AG: We did some. The script was very good. But there was always room to embellish. So sometimes there are scenes where you can enhance and put Steve in predicaments and say things to him that he can react off of and stuff like that. And you play around with that. And if it’s funny, if it works, everyone goes, “Great, just keep it.”
PF: Is it hard to keep a straight face?
AG: Oh, sure. [chuckle] Well, Steve is a really funny guy. We kind of lose it. And sometimes he loses it—I think he even owns the character even more so in this movie. I think it suits him tremendously. I think he has a real flair for it, both because he’s a great actor, but also, great physical comedian. But in a way, it’s a different kind of physical comedic presentation that is not a wild and crazy guy kind of presentation. It’s more stylistic. It’s more in the Jacques Tati mode and the old Clouseau mode than it is about what you would normally think of Steve Martin as.
PF: Who do you play?
AG: I play a detective.There’s four of us. We’re called The Dream Team, and are assembled to track down these artifacts that have been stolen. And I’m one of the four. It’s funny. I think it’s going to be very funny.
PF: What else are you working on?
AG: I just finished another independent film right before the holidays with Ray Liotta, myself and Bruce Davison, Esai Morales, Armand Assante, and my daughter, Dominique, is in it. It’s called “La Linea.” And we did that right before the end of the year.
PF: And you play Javier Salazar in that movie, I take it?
AG: Yes, I play also sort of an antagonistic figure.
PF: Wow, you really have that antagonistic thing down, I think.
AG: I don’t know. You know, it’s a living, I guess. [chuckle]
PF: Now there are rumors, of course, of you playing Lucky Luciano.
AG: They’ve approached me on it, and I’m certainly interested in it. I’ve played him once before, but this would come at a different part of his life. And I’m interested in it, but it’s not something that’s really come together at all.
PF: Have you signed on for anything else at the moment, or are you taking a break?
AG: No, I have not signed on for anything. I’m looking to do something. I have a movie that I’m trying to produce as we speak with Marcia Gay Harden and myself, that I will producing and acting in called City Island with Raymond Desalita, the writer-director. And we’re in the process of financing.
PF: What about directing again?
AG: I want to. And I have some things I want to do. But again, I’m looking for money, as they say.
PF: Will you direct a studio movie, or do you think you’re really—?
AG: Yes. If it’s something that they want me to do and that I was stimulating by, absolutely. I have nothing against the studios.
PF: How fulfilling is acting for you now and against how it was when you began all those years ago?
AG: It’s just as fulfilling. It depends.
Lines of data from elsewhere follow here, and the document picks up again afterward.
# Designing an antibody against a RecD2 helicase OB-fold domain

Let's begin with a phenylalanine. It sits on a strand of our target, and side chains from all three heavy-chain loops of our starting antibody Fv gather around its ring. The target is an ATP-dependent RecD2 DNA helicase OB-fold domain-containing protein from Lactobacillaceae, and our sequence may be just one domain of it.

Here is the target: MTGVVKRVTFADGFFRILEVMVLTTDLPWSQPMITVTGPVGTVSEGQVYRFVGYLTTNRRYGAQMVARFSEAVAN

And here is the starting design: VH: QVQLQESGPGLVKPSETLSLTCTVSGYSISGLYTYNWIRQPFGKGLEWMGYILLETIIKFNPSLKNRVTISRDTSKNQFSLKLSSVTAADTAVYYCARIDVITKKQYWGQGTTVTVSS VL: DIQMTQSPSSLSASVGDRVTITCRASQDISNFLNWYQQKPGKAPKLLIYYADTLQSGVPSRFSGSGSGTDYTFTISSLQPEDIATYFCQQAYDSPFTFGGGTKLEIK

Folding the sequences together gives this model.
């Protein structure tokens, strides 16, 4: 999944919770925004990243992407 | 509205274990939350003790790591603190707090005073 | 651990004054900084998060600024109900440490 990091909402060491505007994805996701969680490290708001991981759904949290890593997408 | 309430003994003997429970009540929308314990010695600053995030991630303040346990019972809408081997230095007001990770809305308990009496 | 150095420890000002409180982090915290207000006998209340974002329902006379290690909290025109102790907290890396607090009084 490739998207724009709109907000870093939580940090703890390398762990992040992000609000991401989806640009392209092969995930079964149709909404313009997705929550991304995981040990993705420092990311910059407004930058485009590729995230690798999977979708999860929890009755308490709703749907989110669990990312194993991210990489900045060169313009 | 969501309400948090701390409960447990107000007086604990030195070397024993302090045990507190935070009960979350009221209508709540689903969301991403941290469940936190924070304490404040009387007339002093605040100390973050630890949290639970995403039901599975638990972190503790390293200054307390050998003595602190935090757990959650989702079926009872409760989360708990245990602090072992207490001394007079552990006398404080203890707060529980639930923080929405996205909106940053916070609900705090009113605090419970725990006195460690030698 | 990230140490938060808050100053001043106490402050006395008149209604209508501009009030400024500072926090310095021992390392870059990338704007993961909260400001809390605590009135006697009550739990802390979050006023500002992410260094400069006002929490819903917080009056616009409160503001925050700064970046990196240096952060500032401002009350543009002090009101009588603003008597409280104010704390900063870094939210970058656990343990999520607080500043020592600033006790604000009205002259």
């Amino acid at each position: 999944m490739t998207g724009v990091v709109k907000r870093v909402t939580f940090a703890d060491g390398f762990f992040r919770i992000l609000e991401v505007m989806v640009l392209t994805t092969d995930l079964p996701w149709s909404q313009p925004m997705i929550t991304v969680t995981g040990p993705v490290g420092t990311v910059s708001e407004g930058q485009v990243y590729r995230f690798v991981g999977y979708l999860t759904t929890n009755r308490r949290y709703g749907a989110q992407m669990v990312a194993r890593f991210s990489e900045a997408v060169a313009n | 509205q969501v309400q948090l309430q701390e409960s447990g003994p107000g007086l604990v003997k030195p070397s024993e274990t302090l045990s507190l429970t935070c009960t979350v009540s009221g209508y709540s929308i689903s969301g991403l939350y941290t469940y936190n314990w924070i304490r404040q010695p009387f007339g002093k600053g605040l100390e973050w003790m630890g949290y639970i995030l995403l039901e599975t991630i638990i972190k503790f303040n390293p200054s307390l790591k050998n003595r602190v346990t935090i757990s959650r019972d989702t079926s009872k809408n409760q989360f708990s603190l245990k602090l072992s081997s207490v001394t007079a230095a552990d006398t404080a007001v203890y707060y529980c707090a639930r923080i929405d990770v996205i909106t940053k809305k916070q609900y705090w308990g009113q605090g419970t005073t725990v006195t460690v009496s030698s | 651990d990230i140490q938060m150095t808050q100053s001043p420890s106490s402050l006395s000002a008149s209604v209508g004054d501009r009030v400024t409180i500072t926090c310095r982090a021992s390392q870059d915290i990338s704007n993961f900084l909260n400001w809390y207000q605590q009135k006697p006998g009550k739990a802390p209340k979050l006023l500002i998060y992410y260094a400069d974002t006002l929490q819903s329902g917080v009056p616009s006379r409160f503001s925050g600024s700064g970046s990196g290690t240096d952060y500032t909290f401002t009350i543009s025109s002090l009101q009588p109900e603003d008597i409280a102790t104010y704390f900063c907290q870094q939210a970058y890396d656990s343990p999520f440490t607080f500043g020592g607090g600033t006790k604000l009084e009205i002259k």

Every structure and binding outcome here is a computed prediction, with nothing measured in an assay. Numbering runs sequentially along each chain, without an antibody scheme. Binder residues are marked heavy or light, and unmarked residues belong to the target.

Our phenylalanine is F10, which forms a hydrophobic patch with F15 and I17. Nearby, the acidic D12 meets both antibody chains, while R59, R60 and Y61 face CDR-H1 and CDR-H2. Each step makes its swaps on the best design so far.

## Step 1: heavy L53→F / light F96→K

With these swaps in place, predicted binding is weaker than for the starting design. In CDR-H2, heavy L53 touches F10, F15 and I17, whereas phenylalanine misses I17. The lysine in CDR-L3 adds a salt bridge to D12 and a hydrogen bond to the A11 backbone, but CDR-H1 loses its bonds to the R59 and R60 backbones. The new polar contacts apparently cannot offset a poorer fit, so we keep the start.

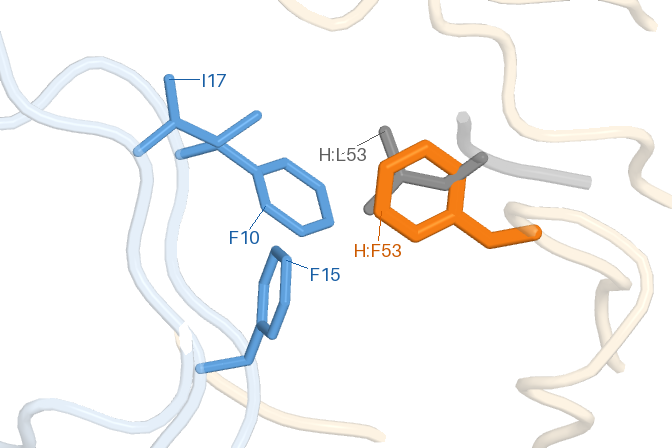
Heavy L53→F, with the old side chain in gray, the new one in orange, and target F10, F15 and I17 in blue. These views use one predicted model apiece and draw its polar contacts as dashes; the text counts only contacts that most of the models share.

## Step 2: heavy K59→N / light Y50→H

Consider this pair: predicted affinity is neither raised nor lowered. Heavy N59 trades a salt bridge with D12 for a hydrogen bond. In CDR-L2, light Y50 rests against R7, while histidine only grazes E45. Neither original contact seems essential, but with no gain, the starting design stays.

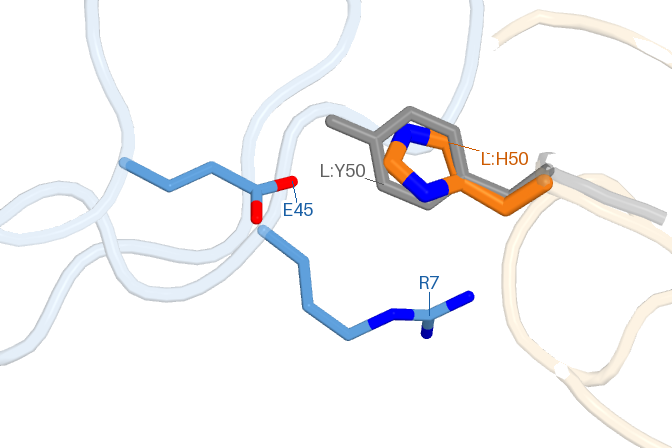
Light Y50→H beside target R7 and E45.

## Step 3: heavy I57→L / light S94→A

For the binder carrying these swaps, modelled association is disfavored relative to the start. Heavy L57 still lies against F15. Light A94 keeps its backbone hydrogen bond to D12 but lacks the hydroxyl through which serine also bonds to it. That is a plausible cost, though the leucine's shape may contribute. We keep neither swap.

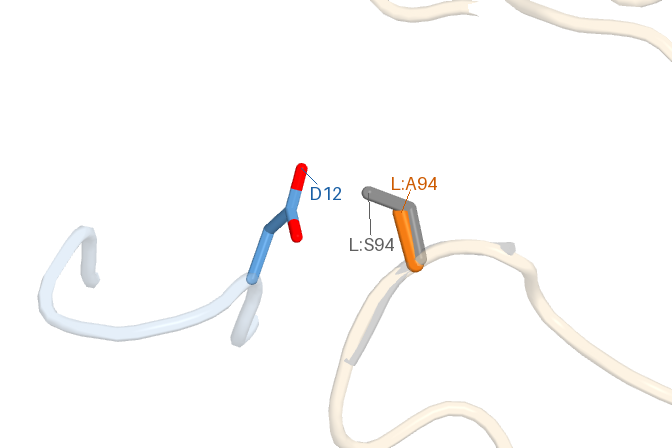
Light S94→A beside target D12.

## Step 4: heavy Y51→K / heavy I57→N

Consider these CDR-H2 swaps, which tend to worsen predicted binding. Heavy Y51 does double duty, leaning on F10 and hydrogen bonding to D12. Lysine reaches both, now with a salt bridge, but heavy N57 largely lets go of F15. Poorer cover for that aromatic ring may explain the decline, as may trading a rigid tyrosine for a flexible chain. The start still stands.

When it’s the right scenario, it’s just as stimulating and just as exciting for me. It’s just a question of finding a piece of material that lights a fire under you.
PF: But obviously, you’re still able to find them.
AG: Yes, exactly, exactly, exactly.
PF: Do you think there will be another Oceans movie, or do you think enough was enough?
AG: No, I don’t think so. But I didn’t think there was going to be a second one. I’m the wrong guy to ask. If they were doing another one and they called me, I would do one. Especially if Steven was directing it. But I like the character a lot. And I certainly enjoy being involved with all those guys in it and working with Steven, who’s an extraordinary director. So there’s nothing to complain about those films, for me, anyway.
Paul Fischer is originally from Australia. Now he is an interviewer and film critic living in Hollywood.